Slash and Burn
Victorian Psycho sets a corset for madness.

“There is an idea of a Patrick Bateman; some kind of abstraction. But there is no real me: only an entity, something illusory…”
This line, from Bret Easton Ellis's dark, dark '80s satire, American Psycho, could just as easily have been uttered by Miss Winifred Notty, governess, 100 years earlier. Notty, the main character in Virginia Feito's second novel, Victorian Psycho, shares a lot of the sadistic financier Bateman's moral emptiness.
First, a recap. Notty, who tells the story, recounts her arrival at Ensor House, a manor in Grim Wolds, an ambiguously northern bit of moorland in England. Her role is to tutor and care for Andrew and Drusilla, the awful children of awful parents, Mr and Mrs Pound. She does so with barely concealed contempt, a contempt she shares for pretty much everyone in the house.
This governess role is not necessarily her job, as Notty indicates. She tells us from the start that her timetable at Ensor House is fixed:
"It is early fall, the cold is beginning to descend, and in three months everyone in this house will be dead."
Her unique attribute, according to her, isn't her way with children, or a knack for teaching French (which, as it turns out, she actually doesn't), but what she calls "a Darkness," a churning thing inside her that compels her forward toward completion of her...mission? Mary Poppins, she most definitely isn’t. Notty comes from a very, very different place—a period-standard broken home, which she describes throughout the story.

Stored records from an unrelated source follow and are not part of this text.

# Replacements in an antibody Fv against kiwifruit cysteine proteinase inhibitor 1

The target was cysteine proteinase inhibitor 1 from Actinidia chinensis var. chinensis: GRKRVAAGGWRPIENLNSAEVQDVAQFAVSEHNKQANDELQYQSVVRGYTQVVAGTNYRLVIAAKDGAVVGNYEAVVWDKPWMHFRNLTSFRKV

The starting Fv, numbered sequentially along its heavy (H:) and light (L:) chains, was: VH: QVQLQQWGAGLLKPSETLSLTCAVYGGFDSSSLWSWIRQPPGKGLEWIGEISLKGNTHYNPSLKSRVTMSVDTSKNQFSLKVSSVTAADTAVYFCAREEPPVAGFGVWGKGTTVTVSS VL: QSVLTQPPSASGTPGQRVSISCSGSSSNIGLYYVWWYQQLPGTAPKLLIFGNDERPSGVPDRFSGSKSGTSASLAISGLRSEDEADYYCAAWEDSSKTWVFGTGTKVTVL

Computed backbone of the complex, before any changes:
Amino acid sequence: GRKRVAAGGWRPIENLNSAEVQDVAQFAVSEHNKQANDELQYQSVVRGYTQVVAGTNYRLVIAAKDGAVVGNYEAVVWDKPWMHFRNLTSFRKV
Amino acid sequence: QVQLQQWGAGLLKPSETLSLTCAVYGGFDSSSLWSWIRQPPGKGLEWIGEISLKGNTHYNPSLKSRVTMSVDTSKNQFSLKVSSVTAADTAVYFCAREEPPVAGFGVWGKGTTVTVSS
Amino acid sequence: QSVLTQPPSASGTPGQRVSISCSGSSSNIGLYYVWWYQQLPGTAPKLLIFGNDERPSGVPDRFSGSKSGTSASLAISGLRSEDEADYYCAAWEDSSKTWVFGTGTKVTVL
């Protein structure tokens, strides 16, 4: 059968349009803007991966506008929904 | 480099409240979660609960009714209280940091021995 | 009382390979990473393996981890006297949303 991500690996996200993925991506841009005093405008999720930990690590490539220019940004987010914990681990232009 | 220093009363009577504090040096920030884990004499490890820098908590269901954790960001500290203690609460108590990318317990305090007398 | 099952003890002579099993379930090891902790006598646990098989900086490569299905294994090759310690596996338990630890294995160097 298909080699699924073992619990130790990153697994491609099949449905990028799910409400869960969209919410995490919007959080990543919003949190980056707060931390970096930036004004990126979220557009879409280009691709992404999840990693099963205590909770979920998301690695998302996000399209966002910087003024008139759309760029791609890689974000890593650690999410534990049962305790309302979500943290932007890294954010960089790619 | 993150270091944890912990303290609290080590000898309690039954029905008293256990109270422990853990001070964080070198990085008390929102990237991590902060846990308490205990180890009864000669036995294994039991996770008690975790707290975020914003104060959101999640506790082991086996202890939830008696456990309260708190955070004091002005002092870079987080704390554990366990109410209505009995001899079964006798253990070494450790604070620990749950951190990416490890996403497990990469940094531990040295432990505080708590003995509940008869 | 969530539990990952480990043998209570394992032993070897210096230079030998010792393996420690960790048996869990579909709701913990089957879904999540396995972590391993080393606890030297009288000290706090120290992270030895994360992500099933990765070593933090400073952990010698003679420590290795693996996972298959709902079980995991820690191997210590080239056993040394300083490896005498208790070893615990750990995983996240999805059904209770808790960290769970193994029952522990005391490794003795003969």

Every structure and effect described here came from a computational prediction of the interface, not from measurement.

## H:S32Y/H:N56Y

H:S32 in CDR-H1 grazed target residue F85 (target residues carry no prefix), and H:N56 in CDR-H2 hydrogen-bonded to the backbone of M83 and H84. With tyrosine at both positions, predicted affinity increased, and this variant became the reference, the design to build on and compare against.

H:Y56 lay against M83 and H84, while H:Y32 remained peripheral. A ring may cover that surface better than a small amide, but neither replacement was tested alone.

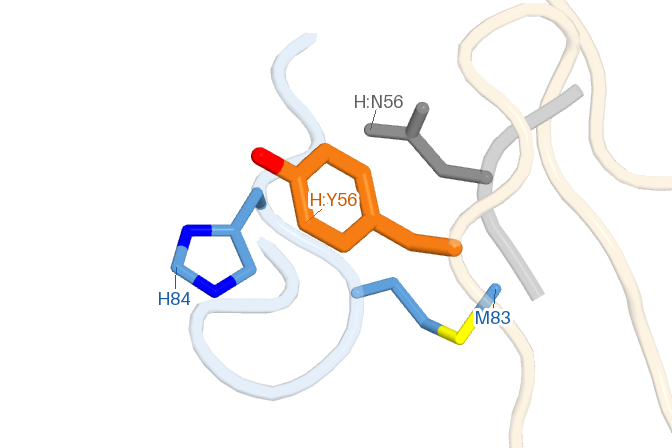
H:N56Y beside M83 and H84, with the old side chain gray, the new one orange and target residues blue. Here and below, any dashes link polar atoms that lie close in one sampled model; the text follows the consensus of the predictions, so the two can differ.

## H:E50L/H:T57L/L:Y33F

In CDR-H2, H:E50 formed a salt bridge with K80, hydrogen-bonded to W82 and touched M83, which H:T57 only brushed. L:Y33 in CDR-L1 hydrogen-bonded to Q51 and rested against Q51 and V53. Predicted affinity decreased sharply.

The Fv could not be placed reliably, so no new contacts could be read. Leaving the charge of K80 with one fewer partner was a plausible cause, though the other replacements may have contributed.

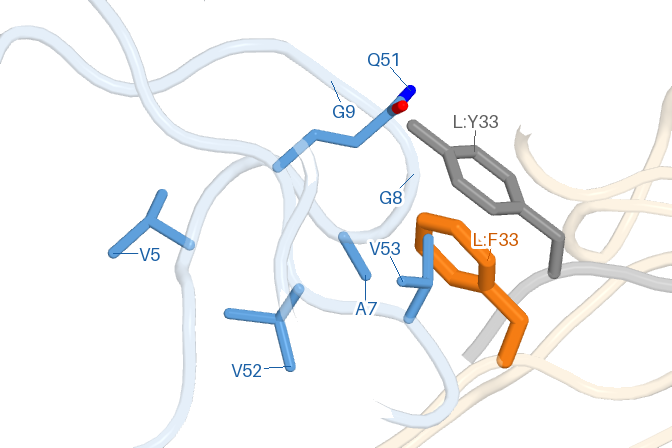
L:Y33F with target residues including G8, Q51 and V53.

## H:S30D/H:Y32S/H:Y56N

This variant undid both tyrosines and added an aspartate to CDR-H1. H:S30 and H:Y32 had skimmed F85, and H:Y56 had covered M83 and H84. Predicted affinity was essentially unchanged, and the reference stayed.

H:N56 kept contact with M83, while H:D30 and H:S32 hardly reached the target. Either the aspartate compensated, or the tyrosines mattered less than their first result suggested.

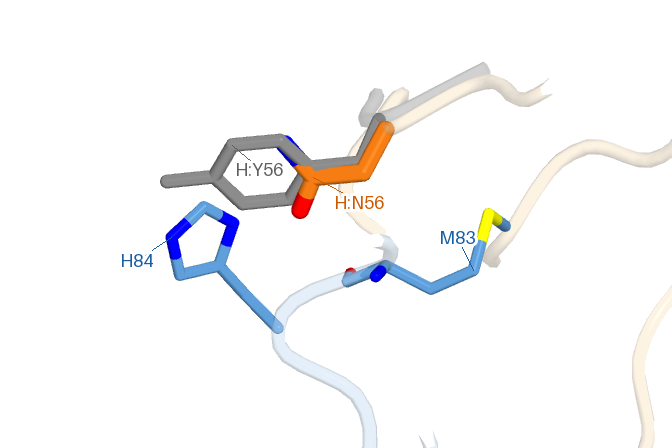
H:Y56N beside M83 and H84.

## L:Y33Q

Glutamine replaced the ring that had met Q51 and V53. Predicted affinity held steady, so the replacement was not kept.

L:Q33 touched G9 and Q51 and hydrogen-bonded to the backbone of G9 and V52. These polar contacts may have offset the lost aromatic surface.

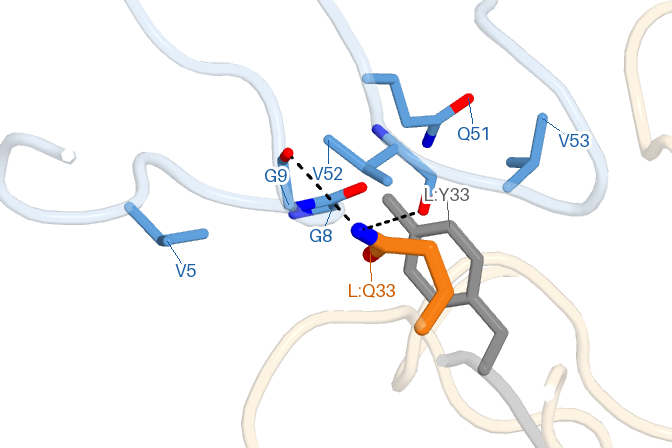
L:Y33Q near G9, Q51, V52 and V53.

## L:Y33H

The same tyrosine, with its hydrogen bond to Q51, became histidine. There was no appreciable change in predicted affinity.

Notty is an unreliable reliable narrator. She tells the reader exactly what's going on in her head, and has a keen eye for the actions and real motivations of those around her, but she herself isn't always certain what her mind is doing. Masking her inner Darkness, she plays the competent governess, and puts up with the awful, preening Mrs Pound and gouty sex-pest Mr Pound—and their two stupid children—as the price of reaching her objective.
Hers is a Darkness on rails, careening this way and that, from a little animal cruelty, to being made to sleep in the kennel, to disappearing a houseguest's baby. All of this builds, in short chapters, toward the feeling of crescendo. A large Christmas gathering at Ensor House provides the set piece for her gory, if creative, final act and a surprise reveal that makes it all make some sense.

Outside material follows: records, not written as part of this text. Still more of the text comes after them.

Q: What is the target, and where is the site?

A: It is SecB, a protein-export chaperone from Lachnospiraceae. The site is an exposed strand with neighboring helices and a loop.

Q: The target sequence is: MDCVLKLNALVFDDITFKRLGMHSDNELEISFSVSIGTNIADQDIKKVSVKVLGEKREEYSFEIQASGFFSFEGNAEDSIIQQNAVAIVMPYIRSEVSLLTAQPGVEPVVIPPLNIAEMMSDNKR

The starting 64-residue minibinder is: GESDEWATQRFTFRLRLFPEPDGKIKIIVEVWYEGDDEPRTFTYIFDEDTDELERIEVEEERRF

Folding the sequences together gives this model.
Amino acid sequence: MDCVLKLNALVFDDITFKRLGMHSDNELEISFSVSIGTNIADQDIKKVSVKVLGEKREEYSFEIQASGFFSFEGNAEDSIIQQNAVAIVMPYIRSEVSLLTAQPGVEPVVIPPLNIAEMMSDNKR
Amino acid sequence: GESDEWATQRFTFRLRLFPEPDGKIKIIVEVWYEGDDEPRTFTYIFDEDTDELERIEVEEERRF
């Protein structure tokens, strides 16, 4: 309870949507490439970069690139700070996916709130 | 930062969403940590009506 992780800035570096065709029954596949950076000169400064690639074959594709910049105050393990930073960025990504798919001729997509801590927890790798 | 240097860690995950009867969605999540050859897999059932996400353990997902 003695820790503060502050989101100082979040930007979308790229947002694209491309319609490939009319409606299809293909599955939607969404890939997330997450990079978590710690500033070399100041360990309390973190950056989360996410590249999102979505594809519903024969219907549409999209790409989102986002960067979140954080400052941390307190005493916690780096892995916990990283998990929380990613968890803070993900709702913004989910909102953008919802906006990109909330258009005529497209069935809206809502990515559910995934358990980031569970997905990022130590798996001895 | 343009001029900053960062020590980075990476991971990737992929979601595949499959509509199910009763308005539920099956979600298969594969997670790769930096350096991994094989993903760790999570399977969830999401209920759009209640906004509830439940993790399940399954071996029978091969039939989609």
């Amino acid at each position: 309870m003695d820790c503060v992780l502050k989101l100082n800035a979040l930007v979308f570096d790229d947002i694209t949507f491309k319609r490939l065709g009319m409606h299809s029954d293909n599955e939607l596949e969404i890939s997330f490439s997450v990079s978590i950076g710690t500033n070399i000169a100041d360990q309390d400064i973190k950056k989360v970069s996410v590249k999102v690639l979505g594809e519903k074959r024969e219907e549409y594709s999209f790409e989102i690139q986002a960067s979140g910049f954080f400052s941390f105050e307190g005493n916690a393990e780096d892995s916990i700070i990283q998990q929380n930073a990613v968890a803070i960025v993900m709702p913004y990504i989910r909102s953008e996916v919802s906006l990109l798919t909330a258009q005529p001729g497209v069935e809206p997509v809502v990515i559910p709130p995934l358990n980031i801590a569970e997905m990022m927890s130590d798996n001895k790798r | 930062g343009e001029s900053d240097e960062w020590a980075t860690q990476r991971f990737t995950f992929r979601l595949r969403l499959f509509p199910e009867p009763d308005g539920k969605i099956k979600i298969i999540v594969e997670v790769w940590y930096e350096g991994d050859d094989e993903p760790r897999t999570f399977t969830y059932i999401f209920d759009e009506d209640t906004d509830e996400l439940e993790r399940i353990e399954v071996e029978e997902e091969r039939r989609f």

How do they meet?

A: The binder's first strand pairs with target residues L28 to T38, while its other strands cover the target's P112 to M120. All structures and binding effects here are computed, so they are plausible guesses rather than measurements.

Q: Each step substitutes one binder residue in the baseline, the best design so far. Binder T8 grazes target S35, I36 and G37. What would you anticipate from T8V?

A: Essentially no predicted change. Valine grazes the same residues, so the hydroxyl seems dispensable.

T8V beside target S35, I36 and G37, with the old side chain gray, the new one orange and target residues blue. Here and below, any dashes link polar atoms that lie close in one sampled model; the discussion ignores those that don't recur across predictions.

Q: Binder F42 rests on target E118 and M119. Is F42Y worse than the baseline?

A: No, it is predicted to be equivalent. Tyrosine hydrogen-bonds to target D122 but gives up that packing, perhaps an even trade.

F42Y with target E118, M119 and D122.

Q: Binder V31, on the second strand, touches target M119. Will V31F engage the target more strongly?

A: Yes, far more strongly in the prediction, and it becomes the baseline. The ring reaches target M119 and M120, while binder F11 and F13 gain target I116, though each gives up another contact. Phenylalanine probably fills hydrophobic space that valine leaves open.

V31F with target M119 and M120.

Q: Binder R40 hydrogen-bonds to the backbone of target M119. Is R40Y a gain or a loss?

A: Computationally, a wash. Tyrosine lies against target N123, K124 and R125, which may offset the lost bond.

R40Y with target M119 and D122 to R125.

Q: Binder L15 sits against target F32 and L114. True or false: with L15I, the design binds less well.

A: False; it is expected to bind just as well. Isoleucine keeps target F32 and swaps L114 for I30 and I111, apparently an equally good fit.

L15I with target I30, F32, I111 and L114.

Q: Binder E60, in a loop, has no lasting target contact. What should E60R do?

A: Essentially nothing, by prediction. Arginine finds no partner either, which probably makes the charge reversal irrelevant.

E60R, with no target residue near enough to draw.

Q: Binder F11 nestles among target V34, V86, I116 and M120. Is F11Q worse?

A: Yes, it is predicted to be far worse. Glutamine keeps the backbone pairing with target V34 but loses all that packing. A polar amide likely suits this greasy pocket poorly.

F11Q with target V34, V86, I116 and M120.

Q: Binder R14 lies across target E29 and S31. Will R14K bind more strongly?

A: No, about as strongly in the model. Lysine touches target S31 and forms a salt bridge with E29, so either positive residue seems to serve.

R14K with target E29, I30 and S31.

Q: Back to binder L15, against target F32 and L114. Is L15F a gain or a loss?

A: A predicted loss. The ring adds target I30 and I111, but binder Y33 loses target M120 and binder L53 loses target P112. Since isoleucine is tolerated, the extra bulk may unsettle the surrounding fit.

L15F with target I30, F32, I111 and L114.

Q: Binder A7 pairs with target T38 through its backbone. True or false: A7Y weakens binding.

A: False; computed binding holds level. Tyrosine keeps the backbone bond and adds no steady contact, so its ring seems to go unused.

Enough of the general arc of the narrative, which is action-packed and episodic, told in scenes and short bursts. I picked the novel up for two reasons: author Virginia Feito is having a moment in the spotlight in the Spanish book world (she is a madrileña, though she wrote this book in English, and featured at this year's BCNegra noir book festival, which I missed due to work travel). Also, rights for Victorian Psycho were acquired by A24, with filming due to start about now, reportedly starring hot property Margaret Qualley (The Substance), and Thomasin Mackenzie (Eileen). Having just finished Olga Tokarczuk's The Empusium, I was happy to roll on to more weirdness for bedtime reading, and was curious, given the fanfare around the book.

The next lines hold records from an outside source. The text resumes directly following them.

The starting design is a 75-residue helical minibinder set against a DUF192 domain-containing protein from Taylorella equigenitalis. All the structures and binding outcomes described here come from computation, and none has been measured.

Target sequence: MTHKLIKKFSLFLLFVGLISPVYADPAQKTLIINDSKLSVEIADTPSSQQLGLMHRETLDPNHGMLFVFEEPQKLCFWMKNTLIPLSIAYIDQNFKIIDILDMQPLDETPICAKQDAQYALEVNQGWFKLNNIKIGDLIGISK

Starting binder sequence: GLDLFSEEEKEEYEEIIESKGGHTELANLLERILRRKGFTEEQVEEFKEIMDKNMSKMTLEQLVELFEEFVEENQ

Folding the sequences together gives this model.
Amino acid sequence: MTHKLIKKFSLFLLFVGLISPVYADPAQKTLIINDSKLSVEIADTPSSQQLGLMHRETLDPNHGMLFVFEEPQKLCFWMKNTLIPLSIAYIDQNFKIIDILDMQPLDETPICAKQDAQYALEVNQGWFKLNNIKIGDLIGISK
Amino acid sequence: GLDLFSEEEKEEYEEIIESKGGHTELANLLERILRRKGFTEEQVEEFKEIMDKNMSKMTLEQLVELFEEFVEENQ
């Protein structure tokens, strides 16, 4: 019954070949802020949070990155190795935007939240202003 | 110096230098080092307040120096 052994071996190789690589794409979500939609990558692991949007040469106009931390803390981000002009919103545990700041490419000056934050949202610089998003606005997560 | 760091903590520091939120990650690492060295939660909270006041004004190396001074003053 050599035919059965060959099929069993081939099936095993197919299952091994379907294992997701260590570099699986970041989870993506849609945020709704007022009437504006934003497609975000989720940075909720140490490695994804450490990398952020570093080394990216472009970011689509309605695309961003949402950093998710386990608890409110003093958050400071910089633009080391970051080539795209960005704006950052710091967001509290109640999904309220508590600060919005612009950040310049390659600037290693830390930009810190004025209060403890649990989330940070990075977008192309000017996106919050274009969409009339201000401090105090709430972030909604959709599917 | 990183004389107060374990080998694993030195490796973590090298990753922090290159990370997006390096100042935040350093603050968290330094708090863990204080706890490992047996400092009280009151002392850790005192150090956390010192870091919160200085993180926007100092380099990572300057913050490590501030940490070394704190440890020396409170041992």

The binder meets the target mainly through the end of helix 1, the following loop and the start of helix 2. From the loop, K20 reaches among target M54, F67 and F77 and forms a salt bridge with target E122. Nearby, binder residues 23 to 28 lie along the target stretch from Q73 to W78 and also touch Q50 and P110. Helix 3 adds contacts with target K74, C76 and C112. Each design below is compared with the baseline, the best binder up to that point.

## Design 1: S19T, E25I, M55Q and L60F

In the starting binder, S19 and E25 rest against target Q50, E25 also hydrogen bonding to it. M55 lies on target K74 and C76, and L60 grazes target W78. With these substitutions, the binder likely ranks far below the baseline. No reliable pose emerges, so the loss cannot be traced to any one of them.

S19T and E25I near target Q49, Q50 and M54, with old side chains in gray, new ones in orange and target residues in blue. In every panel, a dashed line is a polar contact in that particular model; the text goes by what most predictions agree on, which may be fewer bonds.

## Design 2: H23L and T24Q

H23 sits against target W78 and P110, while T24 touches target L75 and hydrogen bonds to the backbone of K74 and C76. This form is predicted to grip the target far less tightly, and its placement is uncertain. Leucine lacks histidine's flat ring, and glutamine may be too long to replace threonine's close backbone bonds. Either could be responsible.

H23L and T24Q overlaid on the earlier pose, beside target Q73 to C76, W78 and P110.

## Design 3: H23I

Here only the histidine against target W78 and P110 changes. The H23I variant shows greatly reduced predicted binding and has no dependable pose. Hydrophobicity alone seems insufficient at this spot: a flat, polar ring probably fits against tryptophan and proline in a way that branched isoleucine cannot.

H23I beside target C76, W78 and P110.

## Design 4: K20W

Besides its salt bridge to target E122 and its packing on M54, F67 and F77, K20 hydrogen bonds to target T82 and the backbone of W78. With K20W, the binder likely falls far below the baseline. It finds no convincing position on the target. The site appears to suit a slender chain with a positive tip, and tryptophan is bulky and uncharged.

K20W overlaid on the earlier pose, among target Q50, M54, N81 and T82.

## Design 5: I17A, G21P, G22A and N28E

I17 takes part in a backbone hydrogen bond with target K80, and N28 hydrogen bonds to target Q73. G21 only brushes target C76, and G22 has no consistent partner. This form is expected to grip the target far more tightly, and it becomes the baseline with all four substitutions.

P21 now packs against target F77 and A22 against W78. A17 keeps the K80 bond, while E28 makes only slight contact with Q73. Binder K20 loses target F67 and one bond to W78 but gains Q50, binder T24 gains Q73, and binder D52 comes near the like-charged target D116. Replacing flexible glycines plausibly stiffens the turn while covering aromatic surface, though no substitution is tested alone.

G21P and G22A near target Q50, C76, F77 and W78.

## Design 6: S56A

I was surprised to find the early build-up felt so YA (which Mrs Smith tells me is pretty common in supposedly adult fiction now); it read more like Lemony Snicket than I was expecting. Having read the comparisons of Feito to Ottessa Moshfegh, underlined by the casting choices above, Victorian Psycho ended up more on the McGlue end of the spectrum than, say, Lapvona. Short chapters and cute typography added to that vibe. It also screamed "many hours spent in the university library sourcing period references," which is required, but here felt a little like a teetering stack of tea cups.
Feito's writing solidifies in the second half, as Notty herself picks up a head of steam. It becomes less descriptive, and a bit more hazy as the Darkness moves in and the body parts start to accumulate in the corners, crawl spaces and dusty sideboards of Ensor House. The ending is somehow more satisfying than the opening, if a little Kill Bill.
One can see how it was optioned quickly by the producers. It's pacy and cinematic, practically a storyboard. Done right, it might bring the wild ride viewers hoped for (but many didn't get) from Nosferatu. It's an obvious Christmas movie for the same crowd.
I don't regret going along for the ride with Winifred Notty. I'm hoping Feito's future work flexes more of her narrative skills.